第三十七章 信我一次

穿過巷子,再往裡走一些,就是一堵延伸的高牆,直到巷尾,才見一道緊閉的黑門,這是個死胡同,三人進來時,外面的人只會路過,壓根不會往裡走。

吳營走最前去敲了敲門。

半晌,才有人推開門,露出一張稚嫩的小臉詢問,“你們是誰?找誰?”

“我是客棧的吳營,找鎮長。”吳營立馬回答。

鎮長說過,有人走後門必定是有大事,看人若是長得正直,就放進來,門童一一打量,就點了點頭,把門開得更大一些。

鎮長家不小,是個小庭院,門童帶着幾人往裡走,約摸半刻鐘,就到了正廳。

鎮長坐在椅子上發呆,一臉愁容,門童喊了好幾聲,鎮長才微微回神,擡頭看到幾人只有一個熟面孔,便問,“吳掌柜的,什麼事?他們又是?”

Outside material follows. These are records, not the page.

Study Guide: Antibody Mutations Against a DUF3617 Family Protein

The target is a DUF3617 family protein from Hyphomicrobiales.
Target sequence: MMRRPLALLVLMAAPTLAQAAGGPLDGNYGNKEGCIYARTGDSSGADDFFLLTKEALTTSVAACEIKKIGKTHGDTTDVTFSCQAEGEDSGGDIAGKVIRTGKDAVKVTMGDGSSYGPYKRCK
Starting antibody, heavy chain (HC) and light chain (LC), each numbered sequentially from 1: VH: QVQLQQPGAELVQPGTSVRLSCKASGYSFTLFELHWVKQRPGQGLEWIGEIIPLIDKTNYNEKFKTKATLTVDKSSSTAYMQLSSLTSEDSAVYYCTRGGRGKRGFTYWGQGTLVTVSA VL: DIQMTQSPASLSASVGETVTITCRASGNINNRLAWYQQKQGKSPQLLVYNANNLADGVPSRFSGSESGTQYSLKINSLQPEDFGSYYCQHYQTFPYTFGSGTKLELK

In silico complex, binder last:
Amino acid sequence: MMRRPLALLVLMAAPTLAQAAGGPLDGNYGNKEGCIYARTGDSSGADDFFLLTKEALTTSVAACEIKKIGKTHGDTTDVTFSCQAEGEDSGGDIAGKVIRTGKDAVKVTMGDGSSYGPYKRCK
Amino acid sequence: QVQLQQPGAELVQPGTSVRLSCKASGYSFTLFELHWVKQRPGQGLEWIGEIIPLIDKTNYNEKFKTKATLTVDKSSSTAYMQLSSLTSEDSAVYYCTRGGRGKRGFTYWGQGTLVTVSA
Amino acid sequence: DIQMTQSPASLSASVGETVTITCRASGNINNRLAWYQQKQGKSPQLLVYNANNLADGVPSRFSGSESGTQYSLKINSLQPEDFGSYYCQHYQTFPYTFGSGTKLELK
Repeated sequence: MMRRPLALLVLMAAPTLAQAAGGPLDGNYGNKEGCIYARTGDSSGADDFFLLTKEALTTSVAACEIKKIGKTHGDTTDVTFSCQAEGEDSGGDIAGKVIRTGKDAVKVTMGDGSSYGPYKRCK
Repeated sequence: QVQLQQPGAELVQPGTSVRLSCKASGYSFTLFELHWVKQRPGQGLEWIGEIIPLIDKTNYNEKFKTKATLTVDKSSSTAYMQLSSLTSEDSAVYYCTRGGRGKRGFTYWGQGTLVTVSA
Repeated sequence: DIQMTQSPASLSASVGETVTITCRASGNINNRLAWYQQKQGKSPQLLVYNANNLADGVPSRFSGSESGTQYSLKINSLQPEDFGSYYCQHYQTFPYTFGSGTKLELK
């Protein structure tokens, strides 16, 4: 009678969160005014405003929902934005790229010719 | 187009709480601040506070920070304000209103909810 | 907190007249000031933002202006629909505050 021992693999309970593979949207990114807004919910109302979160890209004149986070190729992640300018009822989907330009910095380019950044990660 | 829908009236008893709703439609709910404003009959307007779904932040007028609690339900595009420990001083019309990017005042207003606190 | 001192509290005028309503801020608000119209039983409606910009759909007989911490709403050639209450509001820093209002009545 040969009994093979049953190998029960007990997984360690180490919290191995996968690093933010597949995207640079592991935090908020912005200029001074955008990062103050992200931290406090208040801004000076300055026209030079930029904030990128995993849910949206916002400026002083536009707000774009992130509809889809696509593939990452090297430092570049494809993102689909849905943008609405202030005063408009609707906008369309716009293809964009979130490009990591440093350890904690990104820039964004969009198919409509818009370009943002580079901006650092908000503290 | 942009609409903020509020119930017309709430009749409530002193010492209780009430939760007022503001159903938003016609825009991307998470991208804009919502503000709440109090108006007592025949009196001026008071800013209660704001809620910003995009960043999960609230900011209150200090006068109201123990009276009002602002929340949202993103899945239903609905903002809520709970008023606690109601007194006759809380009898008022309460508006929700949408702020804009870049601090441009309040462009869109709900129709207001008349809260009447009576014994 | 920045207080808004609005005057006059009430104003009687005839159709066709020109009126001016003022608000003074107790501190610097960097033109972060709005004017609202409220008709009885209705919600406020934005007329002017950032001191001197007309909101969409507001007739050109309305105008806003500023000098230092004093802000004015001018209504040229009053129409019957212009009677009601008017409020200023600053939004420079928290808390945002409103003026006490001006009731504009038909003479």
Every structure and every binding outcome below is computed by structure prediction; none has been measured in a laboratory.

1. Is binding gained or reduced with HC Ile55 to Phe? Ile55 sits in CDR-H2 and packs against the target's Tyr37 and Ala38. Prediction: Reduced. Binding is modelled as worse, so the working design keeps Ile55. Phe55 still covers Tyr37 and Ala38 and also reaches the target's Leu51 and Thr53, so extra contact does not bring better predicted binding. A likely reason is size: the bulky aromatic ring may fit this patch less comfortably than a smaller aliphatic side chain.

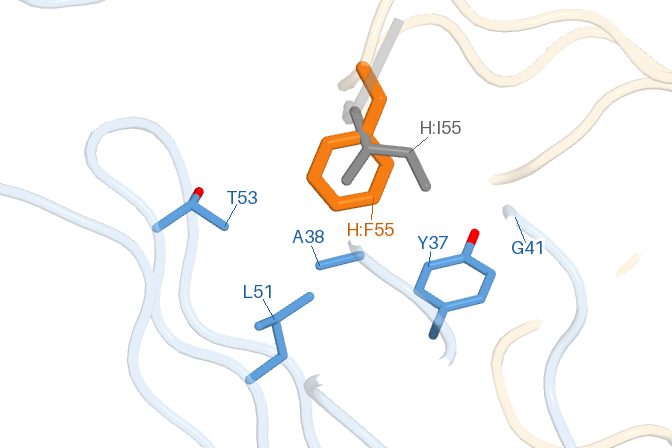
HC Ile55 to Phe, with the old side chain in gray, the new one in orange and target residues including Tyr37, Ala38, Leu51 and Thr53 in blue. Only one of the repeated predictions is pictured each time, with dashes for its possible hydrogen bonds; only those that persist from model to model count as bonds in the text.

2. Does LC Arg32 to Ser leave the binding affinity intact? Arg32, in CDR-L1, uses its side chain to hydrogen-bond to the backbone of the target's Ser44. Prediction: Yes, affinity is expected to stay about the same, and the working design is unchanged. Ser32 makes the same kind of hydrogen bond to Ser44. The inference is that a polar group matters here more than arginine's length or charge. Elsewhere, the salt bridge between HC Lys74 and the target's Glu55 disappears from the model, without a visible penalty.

“我們是三不有村的,想找鎮長問問這賦稅的事,爲什麼比去年漲了一半不說,還必須在一個月內交上,這不是要村民們的命嗎?”來時,明月兒三人就去看了告示,吃了不小的驚訝。

面對質問,鎮長連連搖頭,“十里八鄉老老少少五千人,至少每人得出一兩銀,現下我收到的,不過區區五百兩,他們不會交的,交不交都活不下去。”

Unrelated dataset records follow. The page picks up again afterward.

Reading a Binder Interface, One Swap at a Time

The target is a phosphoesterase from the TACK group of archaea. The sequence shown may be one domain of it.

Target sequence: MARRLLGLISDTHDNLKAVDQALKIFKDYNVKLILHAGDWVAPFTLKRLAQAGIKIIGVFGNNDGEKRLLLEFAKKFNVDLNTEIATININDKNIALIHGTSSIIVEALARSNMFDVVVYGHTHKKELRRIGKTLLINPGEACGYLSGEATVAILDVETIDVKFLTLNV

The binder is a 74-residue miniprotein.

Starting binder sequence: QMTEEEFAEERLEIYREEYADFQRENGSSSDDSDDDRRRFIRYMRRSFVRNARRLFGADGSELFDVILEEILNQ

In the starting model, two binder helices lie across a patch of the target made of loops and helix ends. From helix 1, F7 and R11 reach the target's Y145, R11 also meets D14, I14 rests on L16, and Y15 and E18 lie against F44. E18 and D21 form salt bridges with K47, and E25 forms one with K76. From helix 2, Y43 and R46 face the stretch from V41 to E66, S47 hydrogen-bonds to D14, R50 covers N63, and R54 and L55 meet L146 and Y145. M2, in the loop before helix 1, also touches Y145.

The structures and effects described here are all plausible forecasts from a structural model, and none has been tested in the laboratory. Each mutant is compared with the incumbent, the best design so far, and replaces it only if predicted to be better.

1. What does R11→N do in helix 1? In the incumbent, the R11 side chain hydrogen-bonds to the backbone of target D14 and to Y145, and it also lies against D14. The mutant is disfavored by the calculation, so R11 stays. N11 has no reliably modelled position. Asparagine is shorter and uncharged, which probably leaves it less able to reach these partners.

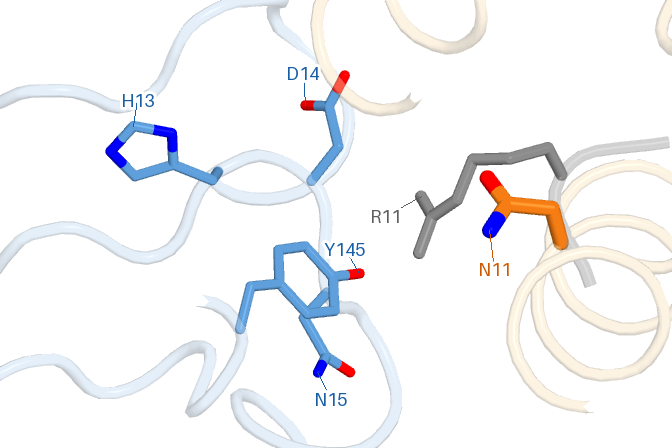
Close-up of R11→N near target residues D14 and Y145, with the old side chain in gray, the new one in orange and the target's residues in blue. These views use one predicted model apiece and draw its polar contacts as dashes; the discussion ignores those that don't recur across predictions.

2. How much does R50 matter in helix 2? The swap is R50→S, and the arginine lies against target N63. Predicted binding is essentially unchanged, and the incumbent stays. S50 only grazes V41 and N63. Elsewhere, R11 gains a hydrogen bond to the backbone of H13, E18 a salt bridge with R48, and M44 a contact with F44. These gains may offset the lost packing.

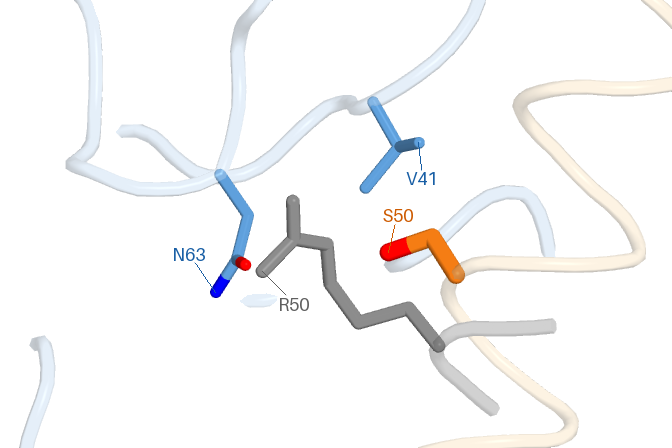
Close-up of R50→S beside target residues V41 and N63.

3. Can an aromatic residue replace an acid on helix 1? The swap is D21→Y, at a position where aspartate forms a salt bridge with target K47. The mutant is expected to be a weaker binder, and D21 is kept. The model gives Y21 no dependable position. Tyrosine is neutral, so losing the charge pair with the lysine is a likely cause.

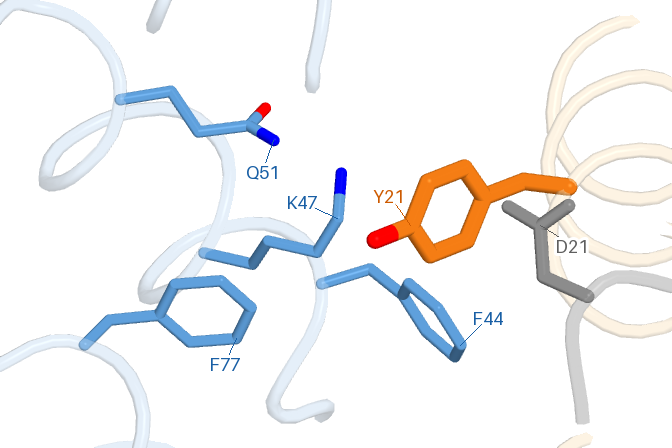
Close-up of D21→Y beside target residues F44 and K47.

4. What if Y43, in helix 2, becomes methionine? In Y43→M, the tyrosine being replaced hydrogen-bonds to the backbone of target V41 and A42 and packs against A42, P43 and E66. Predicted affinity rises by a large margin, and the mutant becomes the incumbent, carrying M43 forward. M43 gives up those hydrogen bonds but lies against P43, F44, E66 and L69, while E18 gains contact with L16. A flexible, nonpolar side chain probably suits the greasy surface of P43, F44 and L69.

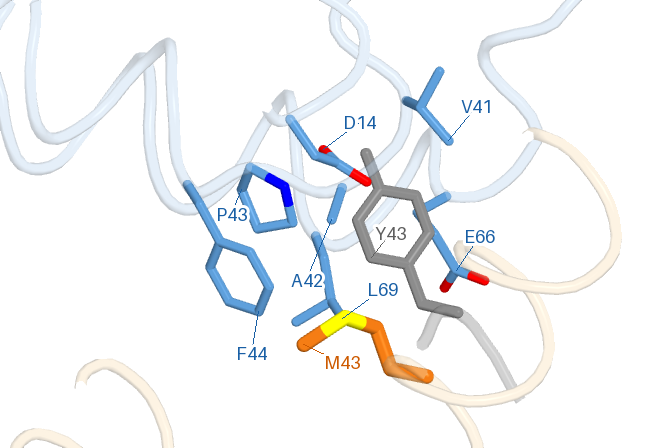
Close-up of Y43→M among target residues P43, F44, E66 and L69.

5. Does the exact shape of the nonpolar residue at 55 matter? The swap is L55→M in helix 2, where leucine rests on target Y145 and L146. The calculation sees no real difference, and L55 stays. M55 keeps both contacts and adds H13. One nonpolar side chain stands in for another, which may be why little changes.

所以他沒臉見鄉親們,礙於上頭的壓力,又不得不收稅銀,現在兩頭不是人。

“鎮長見過朝廷公文嗎?”元卜冷聲問,對鎮長實在是厭惡。

鎮長楞楞的轉頭看向元卜,後知後覺的搖頭,“未曾。”

“朝廷未下發公文,那爲何增加賦稅?且近年來無災害,豈會多收?鎮長就不懷疑?”元卜越問,越意識到事情的嚴重性,也是如此,才叫貪官無所畏懼。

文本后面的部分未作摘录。